Introduction
Imagine, you’re an oil and gas operator working in a harsh, remote, or politically unstable environment, and you suspect there’s a problem with one of your assets. You have two options. Option one: you send personnel into a potentially dangerous situation to investigate. Option two: you don’t. Which do you choose? It’s not a trick question; there isn’t a catch.
It’s a decision faced by operators the world over every day, and if it seems like an obvious choice, it wasn’t always. In the past, manning assets either permanently or temporarily – high-risk region or not – was the only way to capture important inspection data or carry out essential maintenance. If you picked option two, you might have to go without, to the potential detriment of the operation.
But that’s no longer always the case. Remote monitoring solutions are making it possible to choose the second option without forgoing the essential data gathering that keeps assets safely operating – in many cases adding significant business value too.
Risky Business
Oil and gas is an inherently risky industry. Even though health and safety standards are continuously improving, oil and gas operations still involve working with hazardous materials, often at elevated pressures and temperatures, and in remote and/or extreme environments.
The regions operations are expanding to aren’t getting any safer either. We’ve seen a sharp rise in piracy and militant attacks off the coast of Nigeria. In the first two months of 2016, there were 24 cases of “piracy and armed robbery at sea,” double the number of attacks in the closing two months of 2015. Normally stable Kazakhstan recently saw terrorist related shootings in Aktobe, which was also the site of the country’s first suicide bombing in 2011. That’s not even to mention the continued terrorist threat across much of the Middle East and North Africa, or the growing piracy threat off the East Coast of Africa.
There are instances of good news, such as the recent truce between FARC and the Colombian government after 60 years of warfare, but overall, geopolitical risks to oil and gas operations don’t seem to be fading.

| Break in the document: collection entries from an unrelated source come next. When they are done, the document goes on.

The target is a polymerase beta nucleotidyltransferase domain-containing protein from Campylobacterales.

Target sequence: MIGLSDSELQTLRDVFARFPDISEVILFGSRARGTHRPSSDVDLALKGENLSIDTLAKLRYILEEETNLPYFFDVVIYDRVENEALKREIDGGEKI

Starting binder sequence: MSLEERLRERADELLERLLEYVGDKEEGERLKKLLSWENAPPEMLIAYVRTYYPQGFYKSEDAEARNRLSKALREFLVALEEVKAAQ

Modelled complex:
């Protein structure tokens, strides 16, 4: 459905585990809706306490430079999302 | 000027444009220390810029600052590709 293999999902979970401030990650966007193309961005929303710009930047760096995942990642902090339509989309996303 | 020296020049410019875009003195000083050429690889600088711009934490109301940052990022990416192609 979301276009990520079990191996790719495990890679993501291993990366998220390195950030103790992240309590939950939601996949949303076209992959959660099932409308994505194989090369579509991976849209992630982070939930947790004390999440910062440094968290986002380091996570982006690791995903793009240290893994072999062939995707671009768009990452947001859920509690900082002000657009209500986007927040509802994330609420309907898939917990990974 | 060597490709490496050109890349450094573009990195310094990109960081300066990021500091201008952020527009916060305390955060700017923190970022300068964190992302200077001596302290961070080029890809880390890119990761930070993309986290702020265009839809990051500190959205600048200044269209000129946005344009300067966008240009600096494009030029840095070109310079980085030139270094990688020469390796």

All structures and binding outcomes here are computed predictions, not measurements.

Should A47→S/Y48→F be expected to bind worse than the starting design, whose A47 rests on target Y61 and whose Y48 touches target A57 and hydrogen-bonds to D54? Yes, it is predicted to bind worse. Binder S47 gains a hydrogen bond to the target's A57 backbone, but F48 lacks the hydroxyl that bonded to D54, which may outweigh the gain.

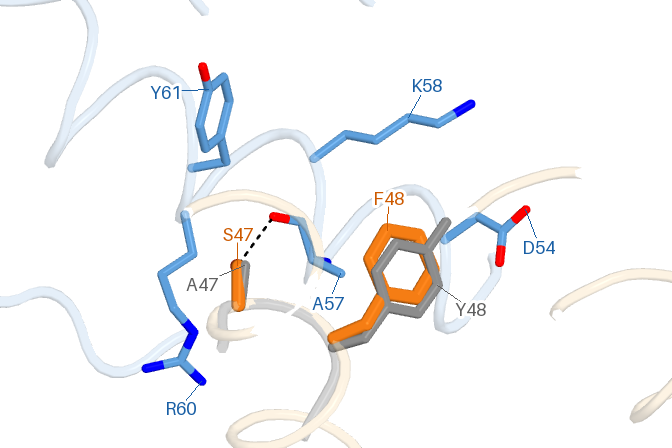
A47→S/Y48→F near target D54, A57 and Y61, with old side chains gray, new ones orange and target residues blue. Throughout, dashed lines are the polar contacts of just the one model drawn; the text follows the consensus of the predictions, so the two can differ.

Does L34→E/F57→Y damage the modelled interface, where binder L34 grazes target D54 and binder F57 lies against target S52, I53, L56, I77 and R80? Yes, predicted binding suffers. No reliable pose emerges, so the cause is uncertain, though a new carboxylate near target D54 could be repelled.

But it’s not just geopolitical risk that operators have to contend with. Today, companies operate in regions where the environment itself poses significant challenges. Despite the threat of extreme cold or violent and unpredictable weather systems, new frontiers such as the remote Arctic or deep water Gulf of Mexico continue to tempt the bold and the adventurous.
Reducing Risk
Putting people in the field always adds a certain amount of risk. One simple way to reduce this risk is to rely less on mobilizing personnel and more on deploying technology to monitor assets remotely.
Some companies are already embracing this way of thinking. For example, BP’s Technology Outlook suggests that digital technologies have great potential to reduce risk, optimize production, and contribute to more efficient operations. According to a recent poll at the Data-Driven Production Conference held this past June in Houston, 87%of respondents intend to accelerate their use of Remote Operation Centres.
Asset integrity is one area where this is becoming a reality. For example, permanently-mounted sensors attached to strategic points in the infrastructure can take continuous, robust measurements of equipment wall thickness to monitor for the effects of corrosion or erosion (Figure 1). Then, using wireless technology, they send the gathered data for analysis at a central, safe, convenient location, onshore or offshore.

Figure 1. Permanently installed wall thickness sensors, shown here on an FPSO, deliver continuous data to the desks of the onshore engineering team.
There is no need for guess work. At any given time, operators can gain immediate insight into exactly how their assets are coping with the demands placed upon them by ever-changing operating conditions; all from the comfort of their desks, without mobilizing technicians into the field.